Crack! Crack! Crack! Crack!
La lama appuntita dell’apriscatole spaccava la latta lasciando frastagli affilati per ammonire le mie dita impertinenti. Odiavo tutta quella marmaglia che teneva lontana da me, mia madre; quella creatura, che diventava ogni giorno assolutamente irraggiungibile. Curavo con attenzione la mia ignoranza e perfezionavo il mio disamore per lo studio. Fu a quei tempi che imparai a coccolare la mia obesità ingozzandomi d’una orribile mescolanza preparata strizzando pomodori e pane secco bagnato con l’acqua e fette di cipolla e olio a fiumi. Sedavo una fame per l’impossibilità di saziare una sete d’amore.
Mi era vietato entrare nella stanza delle lezioni ma dovevo andare ad aprire la porta ad ogni scampanellata. Mia madre, concluso il suo rapido sonnellino pomeridiano, spuntava sorridente ed iniziava il suo lavoro. Io ero cacciata via con fermezza. Non c’era più neanche il gatto consolatorio che tenevamo nella vecchia casa vicino al porto. Ora in questa, moderna, ai margini della città, un gatto avrebbe rovinato le poltrone nuove e non era il caso.
Spiavo dal terrazzo della cucina quei visi ora imbronciati ora sorridenti, ora concentrati ora rivolti al lampadario dorato coi brindoli di cristallo sfaccettato, luccicanti. Capelli castani, capelli neri, nasi a patatina e nasi lunghi, sguardi sempre limpidi e occhi come gemme. Nel brusio, solo uno stava, sempre silenzioso e concentrato, a risolvere i suoi compiti; pantaloncini corti, magro, la pelle chiara e i capelli dorati a onde.
Occhi grandi e azzurri e ciglia lunghe e scure. Le bambine, con la biro in mano, chine sui quaderni e sui libri, lo guardavano adoranti, lui sembrava non accorgersene e le controllava con una cauta indifferenza.

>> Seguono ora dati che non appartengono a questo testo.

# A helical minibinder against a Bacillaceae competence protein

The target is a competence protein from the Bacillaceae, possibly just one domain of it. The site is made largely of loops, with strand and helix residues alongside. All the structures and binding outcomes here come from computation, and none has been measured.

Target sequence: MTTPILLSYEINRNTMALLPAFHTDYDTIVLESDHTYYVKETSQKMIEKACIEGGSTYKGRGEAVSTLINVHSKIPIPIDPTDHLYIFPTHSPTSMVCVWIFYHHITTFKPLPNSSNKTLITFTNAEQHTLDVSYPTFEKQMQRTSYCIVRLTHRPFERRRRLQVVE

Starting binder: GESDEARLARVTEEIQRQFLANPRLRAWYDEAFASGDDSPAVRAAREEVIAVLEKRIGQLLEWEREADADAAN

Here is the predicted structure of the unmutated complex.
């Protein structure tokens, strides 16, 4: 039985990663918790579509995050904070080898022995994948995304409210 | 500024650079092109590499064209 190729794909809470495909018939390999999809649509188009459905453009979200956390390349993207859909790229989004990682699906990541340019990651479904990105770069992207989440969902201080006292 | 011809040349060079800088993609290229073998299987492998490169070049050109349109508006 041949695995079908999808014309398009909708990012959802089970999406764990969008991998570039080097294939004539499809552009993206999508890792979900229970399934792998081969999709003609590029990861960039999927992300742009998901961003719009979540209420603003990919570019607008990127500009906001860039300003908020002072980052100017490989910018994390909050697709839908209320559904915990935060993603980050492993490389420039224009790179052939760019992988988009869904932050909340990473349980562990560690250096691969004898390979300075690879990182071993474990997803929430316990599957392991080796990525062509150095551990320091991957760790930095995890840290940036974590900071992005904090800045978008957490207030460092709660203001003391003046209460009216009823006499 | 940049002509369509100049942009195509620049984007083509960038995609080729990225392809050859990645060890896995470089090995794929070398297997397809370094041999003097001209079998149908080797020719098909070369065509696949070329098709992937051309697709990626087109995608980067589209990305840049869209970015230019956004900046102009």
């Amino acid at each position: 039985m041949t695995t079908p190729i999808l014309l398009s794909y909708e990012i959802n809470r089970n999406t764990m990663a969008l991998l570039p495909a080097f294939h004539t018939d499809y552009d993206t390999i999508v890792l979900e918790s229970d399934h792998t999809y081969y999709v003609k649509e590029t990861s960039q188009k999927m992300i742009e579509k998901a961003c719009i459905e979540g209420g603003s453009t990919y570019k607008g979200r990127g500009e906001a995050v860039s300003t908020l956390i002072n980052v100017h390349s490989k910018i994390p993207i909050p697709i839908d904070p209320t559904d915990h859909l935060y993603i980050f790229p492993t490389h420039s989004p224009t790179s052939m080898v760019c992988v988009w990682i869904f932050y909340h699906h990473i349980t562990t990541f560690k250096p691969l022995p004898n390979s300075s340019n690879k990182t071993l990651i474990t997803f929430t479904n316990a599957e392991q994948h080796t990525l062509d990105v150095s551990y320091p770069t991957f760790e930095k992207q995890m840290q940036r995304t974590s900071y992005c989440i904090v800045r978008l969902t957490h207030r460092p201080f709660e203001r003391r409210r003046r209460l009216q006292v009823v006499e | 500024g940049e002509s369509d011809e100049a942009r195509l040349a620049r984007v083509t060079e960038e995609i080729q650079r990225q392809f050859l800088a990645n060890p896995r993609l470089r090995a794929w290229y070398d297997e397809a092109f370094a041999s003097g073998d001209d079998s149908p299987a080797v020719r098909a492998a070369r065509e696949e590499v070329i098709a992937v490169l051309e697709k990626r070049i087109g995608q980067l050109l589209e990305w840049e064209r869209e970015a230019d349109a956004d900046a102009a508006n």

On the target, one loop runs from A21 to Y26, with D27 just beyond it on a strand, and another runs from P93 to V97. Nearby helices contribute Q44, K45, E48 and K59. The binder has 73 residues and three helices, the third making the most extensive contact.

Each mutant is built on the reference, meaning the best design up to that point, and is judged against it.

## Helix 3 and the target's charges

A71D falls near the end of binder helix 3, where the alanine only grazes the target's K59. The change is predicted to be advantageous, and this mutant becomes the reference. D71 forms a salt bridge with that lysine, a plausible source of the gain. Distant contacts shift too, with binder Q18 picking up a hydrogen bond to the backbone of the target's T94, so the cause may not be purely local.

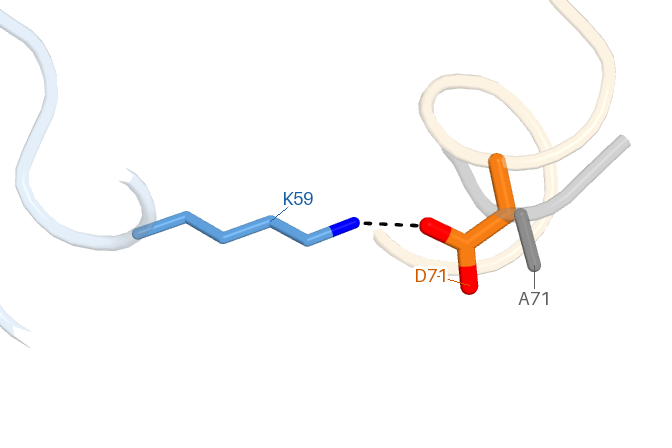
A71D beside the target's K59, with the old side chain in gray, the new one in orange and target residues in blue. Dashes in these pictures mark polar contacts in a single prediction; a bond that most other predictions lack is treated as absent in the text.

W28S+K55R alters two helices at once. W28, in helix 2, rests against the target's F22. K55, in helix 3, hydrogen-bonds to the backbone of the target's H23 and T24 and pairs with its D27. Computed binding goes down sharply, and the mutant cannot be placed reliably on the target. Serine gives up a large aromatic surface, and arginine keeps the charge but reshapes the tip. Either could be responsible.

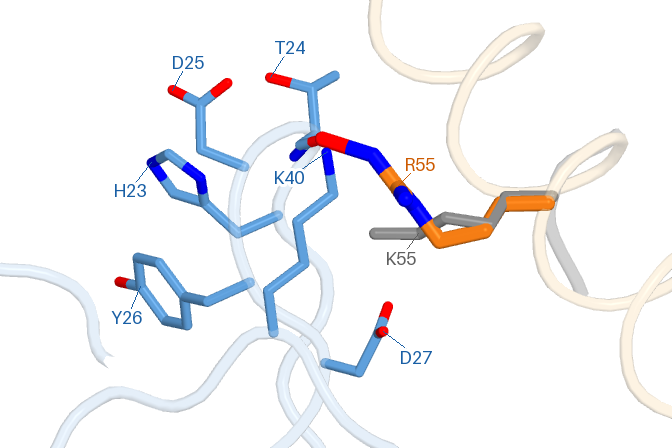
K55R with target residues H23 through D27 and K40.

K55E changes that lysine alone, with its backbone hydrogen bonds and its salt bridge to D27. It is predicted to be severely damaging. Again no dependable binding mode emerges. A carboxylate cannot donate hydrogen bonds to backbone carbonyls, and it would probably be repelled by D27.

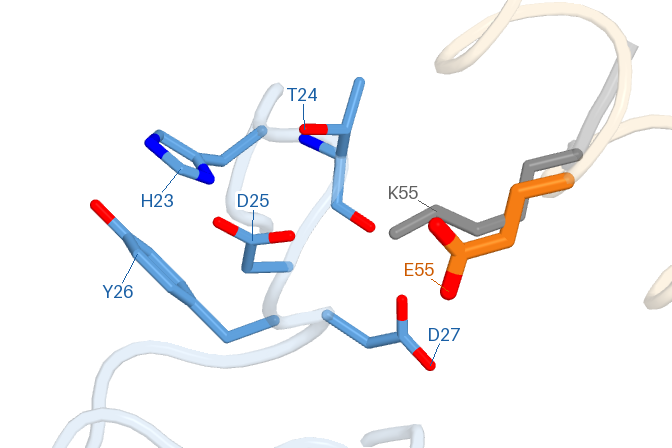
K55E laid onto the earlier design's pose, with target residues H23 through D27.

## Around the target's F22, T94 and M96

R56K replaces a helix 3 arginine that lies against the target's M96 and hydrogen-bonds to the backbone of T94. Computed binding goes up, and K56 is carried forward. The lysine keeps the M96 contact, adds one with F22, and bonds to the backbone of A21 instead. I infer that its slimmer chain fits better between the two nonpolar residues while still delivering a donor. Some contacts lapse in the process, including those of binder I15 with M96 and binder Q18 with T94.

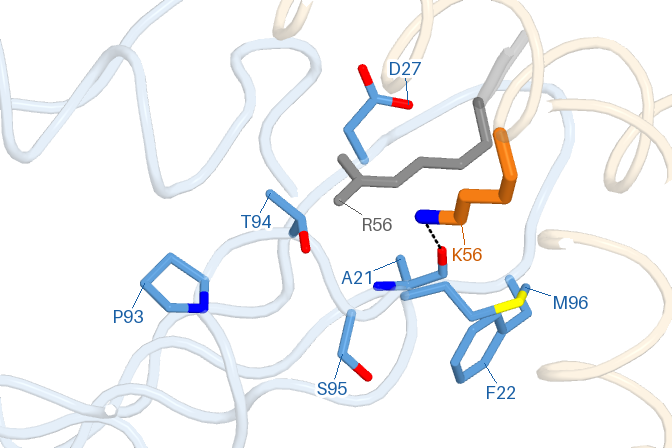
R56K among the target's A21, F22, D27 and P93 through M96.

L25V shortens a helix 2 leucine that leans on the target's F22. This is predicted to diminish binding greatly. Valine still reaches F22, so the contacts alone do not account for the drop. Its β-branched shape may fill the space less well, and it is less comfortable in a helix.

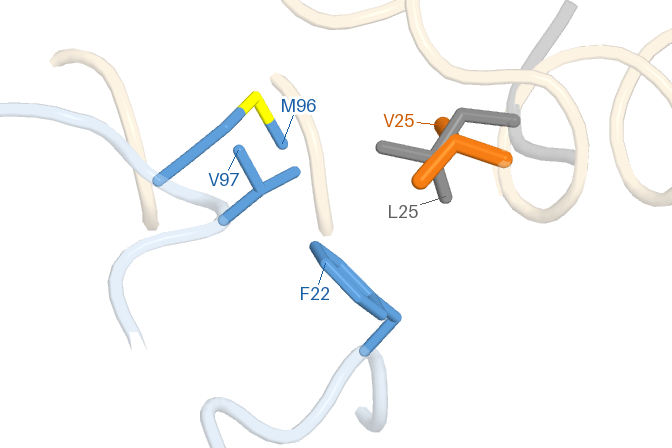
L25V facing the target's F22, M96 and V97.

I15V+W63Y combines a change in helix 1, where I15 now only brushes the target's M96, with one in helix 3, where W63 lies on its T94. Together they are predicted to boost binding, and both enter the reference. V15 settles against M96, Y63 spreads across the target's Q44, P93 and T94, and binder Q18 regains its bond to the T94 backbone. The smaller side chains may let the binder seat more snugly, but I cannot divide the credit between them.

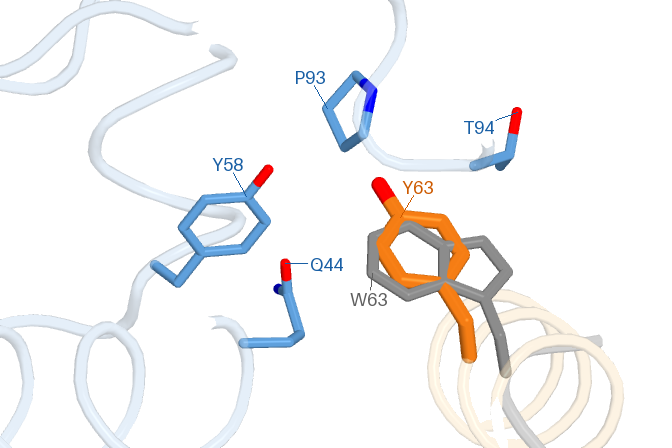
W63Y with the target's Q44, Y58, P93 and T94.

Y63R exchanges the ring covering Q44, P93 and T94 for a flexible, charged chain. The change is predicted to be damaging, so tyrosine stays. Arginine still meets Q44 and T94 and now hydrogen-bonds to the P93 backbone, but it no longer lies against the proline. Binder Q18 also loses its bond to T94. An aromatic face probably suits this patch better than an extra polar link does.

La sera aprivo la porta di casa alle signore eleganti, che prima di portare via i loro preziosi marmocchi, ciarlavano tra loro e con mia madre stanca ma sorridente, fino a che anche l’ultima se ne era andata via, anche quella alta e coi riccioli biondi bloccati da forcine minuscole e multicolori, la madre di Ninni. Adesso dovevo apparecchiare, cucinare una cena veloce e silenziosa, per mio padre e mia madre, sparecchiare e andare a letto. I piatti e le pentole si ammucchiavano per la cameriera che l’indomani sarebbe venuta a fare la cucina; questo era quello che si doveva dire. In realtà strofinavo forchette e coltelli con un tappo di sughero e il vim in polvere, e pulivo tutto io stesso, nella cucina sempre in disordine e maleodorante.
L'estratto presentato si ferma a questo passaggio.